## Line Graph: Final-round Accuracy vs. Noise (%)
### Overview
The graph illustrates the relationship between noise percentage (0-100%) and final-round accuracy (%) for four distinct models: Gemma Original, Gemma Oracle, Gemma Bayesian, and Bayesian Assistant. All models exhibit declining accuracy as noise increases, with varying rates of degradation.
### Components/Axes
- **X-axis**: Noise (%) ranging from 0 to 100 in 20% increments.
- **Y-axis**: Final-round Accuracy (%) ranging from 0 to 100 in 20% increments.
- **Legend**: Located in the top-right corner, associating colors with models:
- **Blue**: Gemma Original
- **Orange**: Gemma Oracle
- **Gray**: Gemma Bayesian
- **Dashed Gray**: Bayesian Assistant
### Detailed Analysis
1. **Gemma Original (Blue)**:
- Maintains a flat line at ~35-40% accuracy across all noise levels.
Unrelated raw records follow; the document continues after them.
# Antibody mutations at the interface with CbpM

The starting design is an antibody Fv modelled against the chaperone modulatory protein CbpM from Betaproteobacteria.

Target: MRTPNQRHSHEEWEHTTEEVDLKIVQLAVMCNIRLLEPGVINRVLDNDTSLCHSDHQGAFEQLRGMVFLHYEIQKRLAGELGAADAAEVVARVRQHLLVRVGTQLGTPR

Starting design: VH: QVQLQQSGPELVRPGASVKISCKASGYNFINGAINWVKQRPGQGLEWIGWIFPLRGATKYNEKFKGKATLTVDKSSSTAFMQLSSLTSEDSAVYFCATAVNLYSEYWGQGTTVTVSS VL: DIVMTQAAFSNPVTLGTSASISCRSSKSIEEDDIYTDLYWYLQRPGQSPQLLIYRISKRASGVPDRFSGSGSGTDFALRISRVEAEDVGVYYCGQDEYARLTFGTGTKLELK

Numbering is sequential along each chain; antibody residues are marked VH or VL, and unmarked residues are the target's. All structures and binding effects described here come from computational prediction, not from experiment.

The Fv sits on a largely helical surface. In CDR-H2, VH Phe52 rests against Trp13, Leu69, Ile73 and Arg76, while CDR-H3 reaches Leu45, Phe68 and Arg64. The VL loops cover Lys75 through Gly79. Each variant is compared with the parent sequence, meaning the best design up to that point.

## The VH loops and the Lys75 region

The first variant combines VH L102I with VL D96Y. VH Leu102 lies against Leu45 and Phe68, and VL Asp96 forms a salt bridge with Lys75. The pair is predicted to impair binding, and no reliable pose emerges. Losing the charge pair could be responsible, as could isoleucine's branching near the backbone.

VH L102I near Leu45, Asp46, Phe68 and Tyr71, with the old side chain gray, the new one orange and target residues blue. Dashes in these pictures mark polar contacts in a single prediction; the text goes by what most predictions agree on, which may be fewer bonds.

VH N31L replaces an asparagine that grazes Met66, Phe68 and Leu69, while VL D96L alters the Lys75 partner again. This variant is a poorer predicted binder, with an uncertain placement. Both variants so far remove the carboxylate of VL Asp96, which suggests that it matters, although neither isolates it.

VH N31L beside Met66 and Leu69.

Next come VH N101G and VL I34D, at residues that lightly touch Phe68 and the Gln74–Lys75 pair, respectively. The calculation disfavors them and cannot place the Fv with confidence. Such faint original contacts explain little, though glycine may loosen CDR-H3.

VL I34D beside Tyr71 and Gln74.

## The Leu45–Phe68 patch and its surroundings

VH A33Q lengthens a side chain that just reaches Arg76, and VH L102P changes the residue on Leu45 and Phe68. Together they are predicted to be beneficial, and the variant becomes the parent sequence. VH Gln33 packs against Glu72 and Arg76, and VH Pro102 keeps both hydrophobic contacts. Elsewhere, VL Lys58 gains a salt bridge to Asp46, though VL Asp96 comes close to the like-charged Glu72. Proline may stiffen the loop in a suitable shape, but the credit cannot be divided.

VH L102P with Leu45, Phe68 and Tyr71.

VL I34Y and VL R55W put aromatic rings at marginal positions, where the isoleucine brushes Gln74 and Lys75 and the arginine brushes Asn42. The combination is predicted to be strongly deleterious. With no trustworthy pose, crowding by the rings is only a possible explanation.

- No significant deviation observed.
2. **Gemma Oracle (Orange)**:
- Starts at ~75% accuracy at 0% noise.
- Declines steadily to ~20% at 100% noise.
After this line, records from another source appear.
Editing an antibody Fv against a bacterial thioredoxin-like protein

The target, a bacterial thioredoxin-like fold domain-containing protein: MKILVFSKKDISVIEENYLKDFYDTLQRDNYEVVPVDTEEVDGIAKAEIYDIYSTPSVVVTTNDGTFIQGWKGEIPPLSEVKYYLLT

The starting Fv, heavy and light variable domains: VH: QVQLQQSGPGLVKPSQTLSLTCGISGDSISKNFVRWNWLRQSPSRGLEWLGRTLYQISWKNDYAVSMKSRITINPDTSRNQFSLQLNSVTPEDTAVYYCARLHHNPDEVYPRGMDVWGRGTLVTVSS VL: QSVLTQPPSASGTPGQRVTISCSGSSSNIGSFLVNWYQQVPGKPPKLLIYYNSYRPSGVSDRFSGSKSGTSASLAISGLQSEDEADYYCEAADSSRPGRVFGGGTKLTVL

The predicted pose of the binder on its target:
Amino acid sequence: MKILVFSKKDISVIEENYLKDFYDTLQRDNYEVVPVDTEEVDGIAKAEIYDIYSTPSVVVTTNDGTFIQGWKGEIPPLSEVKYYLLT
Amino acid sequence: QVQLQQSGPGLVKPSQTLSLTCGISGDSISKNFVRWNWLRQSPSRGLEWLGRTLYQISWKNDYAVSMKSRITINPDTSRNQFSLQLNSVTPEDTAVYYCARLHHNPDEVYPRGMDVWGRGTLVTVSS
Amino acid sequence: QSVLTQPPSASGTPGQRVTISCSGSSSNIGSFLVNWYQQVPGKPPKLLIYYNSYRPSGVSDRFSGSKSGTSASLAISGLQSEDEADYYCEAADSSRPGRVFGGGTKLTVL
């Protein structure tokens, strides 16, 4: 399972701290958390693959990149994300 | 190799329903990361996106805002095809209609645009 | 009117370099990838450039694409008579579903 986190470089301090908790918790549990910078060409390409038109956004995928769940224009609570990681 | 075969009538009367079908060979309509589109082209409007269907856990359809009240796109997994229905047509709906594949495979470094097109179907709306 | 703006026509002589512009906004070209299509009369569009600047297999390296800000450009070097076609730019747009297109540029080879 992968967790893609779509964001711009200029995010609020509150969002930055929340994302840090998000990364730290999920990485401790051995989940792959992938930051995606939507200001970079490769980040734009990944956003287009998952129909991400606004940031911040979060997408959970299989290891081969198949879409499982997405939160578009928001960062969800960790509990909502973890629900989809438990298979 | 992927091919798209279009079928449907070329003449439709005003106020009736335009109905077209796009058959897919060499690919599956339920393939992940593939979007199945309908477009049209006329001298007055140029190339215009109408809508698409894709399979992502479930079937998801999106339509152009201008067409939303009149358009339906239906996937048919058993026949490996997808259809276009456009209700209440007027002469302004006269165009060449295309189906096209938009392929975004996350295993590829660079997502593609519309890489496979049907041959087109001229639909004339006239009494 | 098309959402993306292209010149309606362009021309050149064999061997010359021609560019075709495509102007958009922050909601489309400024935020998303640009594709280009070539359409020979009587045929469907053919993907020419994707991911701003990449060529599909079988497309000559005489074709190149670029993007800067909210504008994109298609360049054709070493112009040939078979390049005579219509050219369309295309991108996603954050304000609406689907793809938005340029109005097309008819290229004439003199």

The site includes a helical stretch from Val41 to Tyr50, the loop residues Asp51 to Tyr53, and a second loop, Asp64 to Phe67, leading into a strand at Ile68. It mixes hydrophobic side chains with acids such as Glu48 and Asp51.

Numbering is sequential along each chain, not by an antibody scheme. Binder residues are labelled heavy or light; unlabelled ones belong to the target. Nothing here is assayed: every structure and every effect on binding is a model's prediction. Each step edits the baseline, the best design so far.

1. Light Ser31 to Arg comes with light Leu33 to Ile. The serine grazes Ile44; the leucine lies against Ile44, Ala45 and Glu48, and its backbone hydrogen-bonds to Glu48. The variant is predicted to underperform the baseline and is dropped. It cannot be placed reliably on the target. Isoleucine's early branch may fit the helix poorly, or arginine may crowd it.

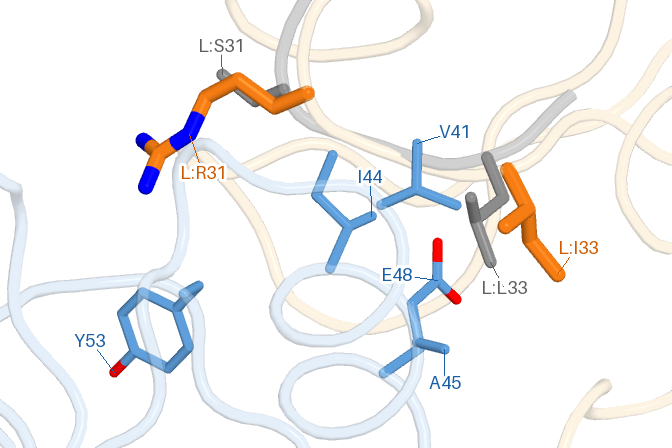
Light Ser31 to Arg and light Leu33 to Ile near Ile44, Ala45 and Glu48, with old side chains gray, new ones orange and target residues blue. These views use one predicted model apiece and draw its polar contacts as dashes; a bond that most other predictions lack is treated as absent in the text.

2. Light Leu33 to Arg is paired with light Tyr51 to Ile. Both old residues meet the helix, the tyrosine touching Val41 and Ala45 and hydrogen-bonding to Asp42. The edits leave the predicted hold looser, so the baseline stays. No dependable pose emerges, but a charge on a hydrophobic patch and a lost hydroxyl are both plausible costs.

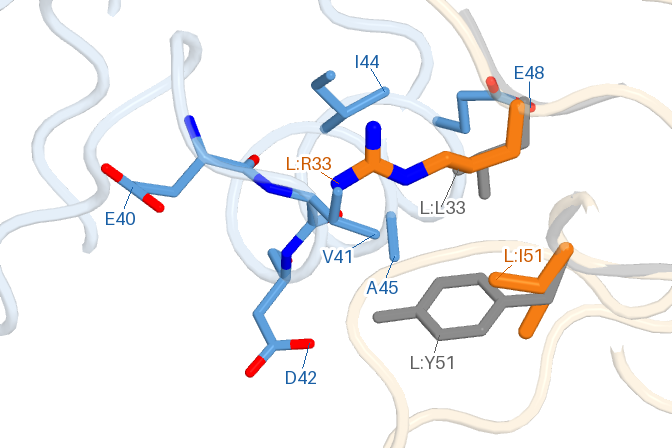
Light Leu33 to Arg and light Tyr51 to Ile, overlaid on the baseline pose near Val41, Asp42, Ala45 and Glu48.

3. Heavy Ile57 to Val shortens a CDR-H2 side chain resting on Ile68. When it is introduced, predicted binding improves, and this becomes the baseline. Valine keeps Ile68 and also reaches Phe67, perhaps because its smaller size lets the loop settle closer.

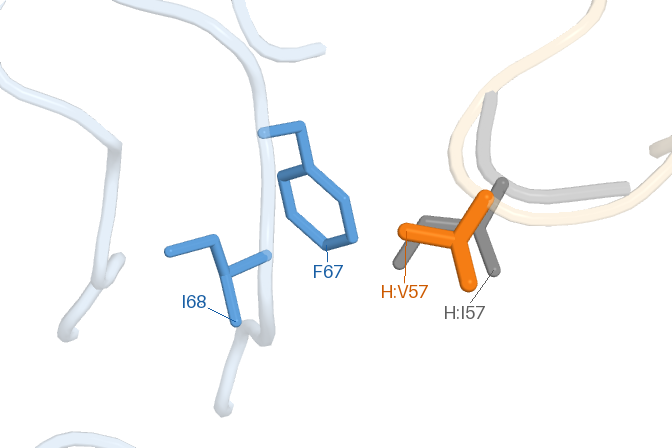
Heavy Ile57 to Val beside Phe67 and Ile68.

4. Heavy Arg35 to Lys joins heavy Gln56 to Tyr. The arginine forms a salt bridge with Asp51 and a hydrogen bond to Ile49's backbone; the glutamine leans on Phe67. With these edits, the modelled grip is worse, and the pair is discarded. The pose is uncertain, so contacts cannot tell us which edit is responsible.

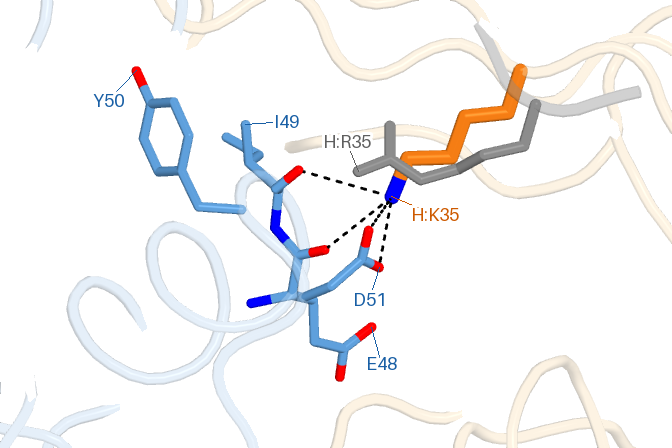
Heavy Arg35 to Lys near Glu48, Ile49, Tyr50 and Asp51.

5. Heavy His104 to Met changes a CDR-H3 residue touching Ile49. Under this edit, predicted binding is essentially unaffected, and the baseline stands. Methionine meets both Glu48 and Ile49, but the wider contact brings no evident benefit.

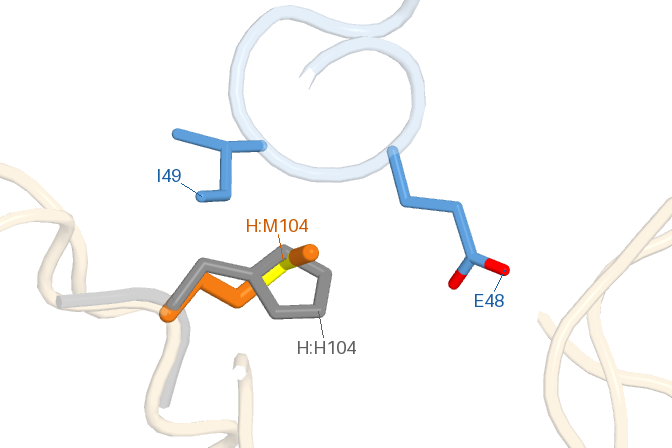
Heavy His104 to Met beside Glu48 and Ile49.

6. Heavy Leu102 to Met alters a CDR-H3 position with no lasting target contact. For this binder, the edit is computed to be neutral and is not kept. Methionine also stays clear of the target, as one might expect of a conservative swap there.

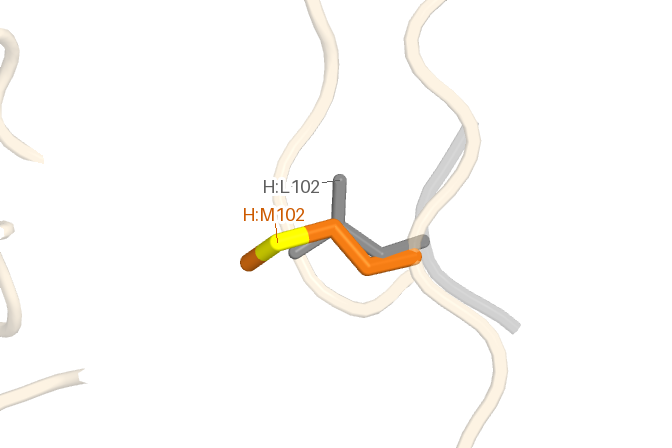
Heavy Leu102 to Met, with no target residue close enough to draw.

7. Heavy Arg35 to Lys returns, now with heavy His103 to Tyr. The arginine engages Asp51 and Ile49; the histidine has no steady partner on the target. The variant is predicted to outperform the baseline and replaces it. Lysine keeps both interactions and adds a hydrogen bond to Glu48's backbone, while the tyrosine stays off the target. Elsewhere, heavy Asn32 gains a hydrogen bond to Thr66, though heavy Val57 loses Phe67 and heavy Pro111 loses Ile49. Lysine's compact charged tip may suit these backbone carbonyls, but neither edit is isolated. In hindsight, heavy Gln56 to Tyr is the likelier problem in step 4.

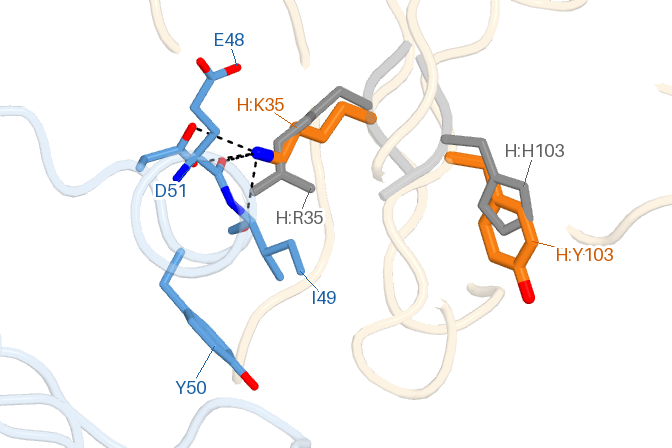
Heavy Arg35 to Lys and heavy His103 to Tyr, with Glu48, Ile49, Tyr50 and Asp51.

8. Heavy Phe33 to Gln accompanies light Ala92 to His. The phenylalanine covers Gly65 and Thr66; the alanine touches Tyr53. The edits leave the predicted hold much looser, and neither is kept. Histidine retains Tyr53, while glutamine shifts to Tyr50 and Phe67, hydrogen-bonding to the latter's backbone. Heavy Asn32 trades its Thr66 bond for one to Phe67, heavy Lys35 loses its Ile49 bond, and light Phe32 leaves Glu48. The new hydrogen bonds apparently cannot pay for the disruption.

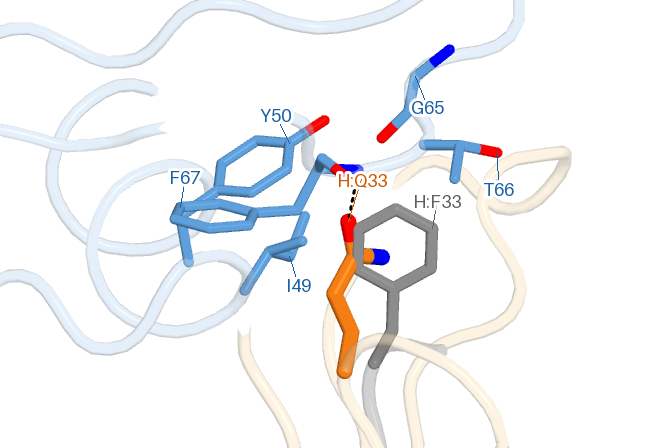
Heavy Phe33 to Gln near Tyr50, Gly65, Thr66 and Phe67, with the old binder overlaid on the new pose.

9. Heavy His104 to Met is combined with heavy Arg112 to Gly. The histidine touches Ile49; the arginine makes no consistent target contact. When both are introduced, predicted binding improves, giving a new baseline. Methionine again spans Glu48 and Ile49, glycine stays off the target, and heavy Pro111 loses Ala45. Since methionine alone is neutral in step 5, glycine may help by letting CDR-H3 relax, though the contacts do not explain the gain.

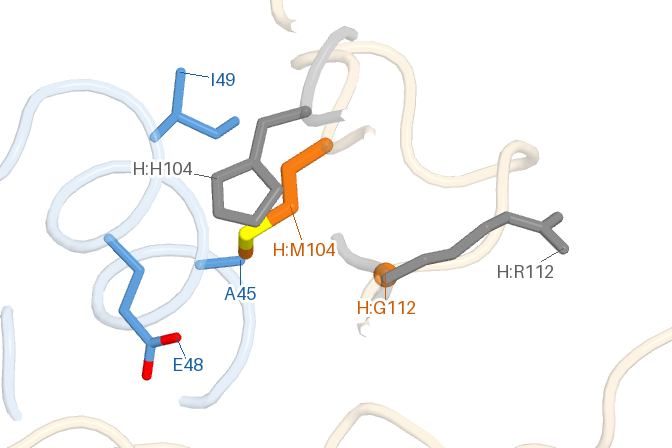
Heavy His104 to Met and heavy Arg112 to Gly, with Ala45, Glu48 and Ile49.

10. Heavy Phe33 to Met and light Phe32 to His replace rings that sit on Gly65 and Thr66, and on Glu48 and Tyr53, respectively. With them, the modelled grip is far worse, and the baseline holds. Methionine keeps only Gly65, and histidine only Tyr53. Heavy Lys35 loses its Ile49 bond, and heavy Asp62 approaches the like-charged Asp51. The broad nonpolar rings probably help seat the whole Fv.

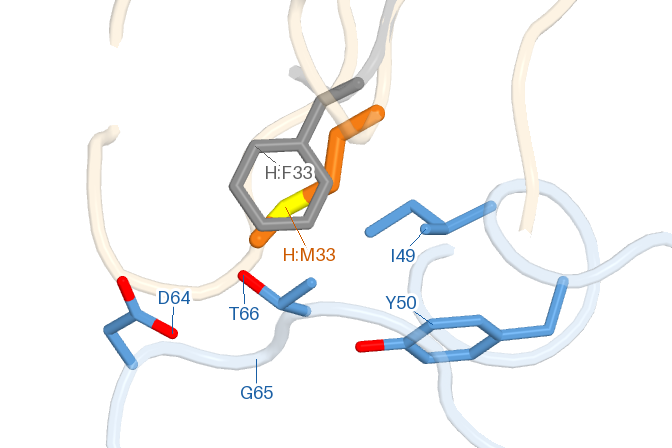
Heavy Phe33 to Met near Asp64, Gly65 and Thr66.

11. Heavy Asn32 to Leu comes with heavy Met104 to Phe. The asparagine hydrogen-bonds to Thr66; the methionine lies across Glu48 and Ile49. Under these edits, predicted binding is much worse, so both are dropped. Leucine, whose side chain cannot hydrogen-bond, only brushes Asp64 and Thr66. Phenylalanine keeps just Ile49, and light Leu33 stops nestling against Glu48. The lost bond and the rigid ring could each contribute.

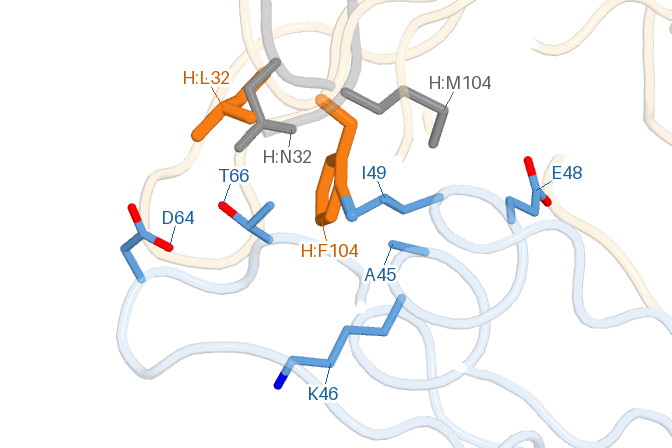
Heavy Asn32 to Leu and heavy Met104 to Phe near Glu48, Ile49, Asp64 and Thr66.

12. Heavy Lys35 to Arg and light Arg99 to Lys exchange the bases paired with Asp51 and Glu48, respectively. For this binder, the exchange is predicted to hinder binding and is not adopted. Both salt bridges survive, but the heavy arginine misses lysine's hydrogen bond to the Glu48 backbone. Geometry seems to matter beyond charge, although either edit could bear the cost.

- Steepest slope among all models.
3. **Gemma Bayesian (Gray)**:
- Begins at ~80% accuracy at 0% noise.
- Decreases to ~30% at 100% noise.
- Slightly less steep decline than Gemma Oracle.
4. **Bayesian Assistant (Dashed Gray)**:
- Starts at ~80% accuracy at 0% noise.
- Drops to ~25% at 100% noise.
- Similar trajectory to Gemma Bayesian but ends marginally higher.
### Key Observations
- **Initial Performance**: Gemma Oracle and Bayesian models (Gemma Bayesian/Bayesian Assistant) outperform Gemma Original at 0% noise.
- **Noise Sensitivity**: All models degrade with noise, but Gemma Oracle shows the most pronounced decline.
- **Robustness**: Bayesian approaches (Gemma Bayesian/Bayesian Assistant) retain higher accuracy than Gemma Original under noise.
- **Dashed Line Distinction**: Bayesian Assistant’s dashed line suggests a variant of Bayesian methods, possibly with adaptive mechanisms.
### Interpretation
The data highlights trade-offs between model complexity and noise resilience. Gemma Oracle’s high initial accuracy likely stems from oracle-guided training but lacks generalization under noise. Bayesian methods (Gemma Bayesian/Bayesian Assistant) balance initial performance with moderate noise tolerance, suggesting inherent robustness. Gemma Original’s stability at lower accuracy implies simplicity but limited adaptability. The Bayesian Assistant’s dashed line may indicate a hybrid approach, optimizing for noise resistance without sacrificing initial performance. These trends underscore the importance of model design choices in real-world noisy environments.